For the North Korean people—most of whom have been systematically abused, imprisoned, starved and stripped of their basic rights for seven decades—the diversion of scarce resources to the nuclear program is nothing short of criminal.

For South Korea, Japan and the United States, a nuclear armed North Korea massively increases regional instability and the potential for nuclear proliferation and poses a significant and long-term national security threat.

For China, North Korea’s nuclear weapons program seems designed to limit Beijing's influence over Pyongyang and threatens China with nuclear fallout from a potential accident.

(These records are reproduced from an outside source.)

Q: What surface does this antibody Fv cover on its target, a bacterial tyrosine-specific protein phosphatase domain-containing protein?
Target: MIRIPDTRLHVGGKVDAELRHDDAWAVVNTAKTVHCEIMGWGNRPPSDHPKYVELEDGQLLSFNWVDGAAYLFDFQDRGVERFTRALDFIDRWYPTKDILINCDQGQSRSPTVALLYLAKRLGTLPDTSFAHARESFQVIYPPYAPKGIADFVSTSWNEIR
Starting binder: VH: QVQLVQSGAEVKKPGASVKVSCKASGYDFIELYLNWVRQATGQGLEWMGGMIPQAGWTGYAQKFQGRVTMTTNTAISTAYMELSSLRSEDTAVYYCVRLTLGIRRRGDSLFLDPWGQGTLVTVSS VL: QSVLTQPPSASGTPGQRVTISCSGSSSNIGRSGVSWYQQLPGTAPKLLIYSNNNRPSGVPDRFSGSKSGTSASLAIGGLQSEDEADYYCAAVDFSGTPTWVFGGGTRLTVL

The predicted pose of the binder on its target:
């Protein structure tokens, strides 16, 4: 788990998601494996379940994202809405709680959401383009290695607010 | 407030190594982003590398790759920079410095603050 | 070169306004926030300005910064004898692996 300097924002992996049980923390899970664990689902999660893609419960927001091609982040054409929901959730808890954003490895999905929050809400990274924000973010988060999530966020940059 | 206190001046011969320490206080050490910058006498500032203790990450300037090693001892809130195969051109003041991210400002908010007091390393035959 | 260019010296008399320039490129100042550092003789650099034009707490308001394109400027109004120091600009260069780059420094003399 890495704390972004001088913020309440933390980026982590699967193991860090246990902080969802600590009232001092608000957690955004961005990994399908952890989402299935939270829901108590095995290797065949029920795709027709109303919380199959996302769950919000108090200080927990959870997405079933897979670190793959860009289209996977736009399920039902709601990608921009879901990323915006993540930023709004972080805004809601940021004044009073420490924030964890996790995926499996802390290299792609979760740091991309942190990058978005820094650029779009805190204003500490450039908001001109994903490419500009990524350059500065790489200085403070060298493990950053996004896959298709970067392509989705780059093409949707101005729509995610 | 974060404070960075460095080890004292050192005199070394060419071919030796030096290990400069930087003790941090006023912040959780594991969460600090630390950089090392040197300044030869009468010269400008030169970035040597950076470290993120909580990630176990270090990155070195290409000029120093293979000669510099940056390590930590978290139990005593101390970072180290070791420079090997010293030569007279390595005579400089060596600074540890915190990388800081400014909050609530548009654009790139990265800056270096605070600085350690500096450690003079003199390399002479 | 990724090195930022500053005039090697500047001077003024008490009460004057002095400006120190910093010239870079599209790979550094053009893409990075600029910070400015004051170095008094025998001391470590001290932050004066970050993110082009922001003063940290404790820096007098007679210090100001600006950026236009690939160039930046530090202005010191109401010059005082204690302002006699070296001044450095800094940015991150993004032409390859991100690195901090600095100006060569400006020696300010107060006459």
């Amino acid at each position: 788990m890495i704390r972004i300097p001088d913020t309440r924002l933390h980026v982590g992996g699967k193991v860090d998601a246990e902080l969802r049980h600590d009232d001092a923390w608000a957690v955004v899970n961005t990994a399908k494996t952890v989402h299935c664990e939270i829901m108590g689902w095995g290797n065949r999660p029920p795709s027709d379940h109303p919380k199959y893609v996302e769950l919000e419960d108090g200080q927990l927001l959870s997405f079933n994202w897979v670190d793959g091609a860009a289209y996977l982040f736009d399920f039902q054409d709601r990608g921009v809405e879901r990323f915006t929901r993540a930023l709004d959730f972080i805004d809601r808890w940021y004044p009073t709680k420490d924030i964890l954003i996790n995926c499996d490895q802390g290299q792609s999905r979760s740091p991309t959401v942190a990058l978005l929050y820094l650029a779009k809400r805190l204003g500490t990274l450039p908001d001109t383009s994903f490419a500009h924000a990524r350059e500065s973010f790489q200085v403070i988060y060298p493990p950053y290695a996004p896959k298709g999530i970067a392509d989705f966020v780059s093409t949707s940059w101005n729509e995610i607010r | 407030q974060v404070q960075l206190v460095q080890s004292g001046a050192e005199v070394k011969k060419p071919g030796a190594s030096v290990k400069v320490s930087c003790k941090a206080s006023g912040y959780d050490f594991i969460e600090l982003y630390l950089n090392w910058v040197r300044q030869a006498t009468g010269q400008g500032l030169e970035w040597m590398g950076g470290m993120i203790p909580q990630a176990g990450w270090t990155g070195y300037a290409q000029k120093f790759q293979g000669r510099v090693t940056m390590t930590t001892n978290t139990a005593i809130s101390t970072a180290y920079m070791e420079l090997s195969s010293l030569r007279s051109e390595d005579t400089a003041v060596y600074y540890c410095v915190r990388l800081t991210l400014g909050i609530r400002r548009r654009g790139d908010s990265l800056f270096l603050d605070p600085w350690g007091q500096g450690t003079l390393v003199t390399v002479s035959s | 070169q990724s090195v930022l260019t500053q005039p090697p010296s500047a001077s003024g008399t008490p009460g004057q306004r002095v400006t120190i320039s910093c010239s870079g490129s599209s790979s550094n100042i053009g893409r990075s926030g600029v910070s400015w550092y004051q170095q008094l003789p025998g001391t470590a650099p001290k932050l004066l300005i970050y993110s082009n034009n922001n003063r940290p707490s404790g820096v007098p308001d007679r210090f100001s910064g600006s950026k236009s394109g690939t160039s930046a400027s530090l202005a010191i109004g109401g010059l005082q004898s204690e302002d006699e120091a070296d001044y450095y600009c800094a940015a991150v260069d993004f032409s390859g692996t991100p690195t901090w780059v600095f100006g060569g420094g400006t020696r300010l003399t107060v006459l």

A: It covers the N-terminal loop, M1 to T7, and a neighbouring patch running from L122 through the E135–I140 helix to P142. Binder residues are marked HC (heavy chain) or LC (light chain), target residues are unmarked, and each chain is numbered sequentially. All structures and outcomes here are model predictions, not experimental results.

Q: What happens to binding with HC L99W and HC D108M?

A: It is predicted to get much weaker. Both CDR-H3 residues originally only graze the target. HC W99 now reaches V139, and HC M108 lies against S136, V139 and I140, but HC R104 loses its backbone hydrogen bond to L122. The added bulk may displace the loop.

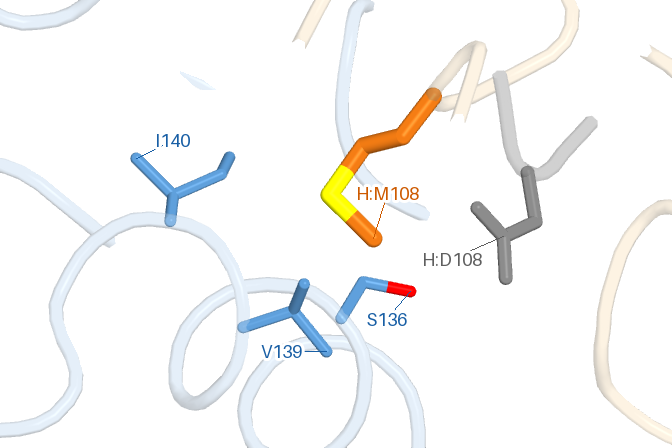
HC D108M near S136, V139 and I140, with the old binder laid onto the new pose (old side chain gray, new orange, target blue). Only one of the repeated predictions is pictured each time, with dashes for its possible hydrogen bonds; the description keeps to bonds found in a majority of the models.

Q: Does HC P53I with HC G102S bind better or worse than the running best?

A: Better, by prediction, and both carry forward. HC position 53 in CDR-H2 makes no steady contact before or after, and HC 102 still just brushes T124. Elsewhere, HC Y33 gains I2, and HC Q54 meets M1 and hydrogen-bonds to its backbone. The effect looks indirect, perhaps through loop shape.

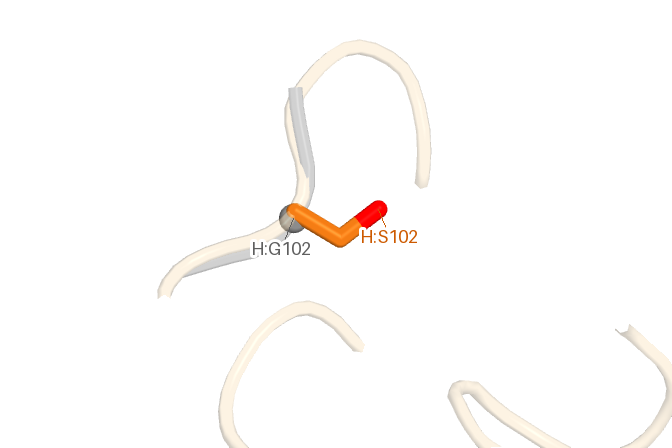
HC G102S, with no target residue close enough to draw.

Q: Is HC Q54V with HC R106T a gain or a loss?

Given this alignment of negative consequences for pretty much everyone other than a small number of North Korean leaders, it’s unfortunate that China continues to undermine international efforts to reverse North Korea’s nuclear weapons program through its support for and protection of the North Korean regime. In addition to providing political cover in the UN, China provides Pyongyang with 90 percent of its energy imports and most of the food going to its military.

Despite its anger with North Korea, Beijing continues this policy because it sees North Korea not as an issue in itself but as a strategic asset in its broader relations with Washington. As unhappy as China’s leaders are with the nuclear tests, they have remained unwilling to take any action that could potentially undermine the stability of North Korea’s regime and bring U.S. troops to China’s border in case of collapse and Korean reunification.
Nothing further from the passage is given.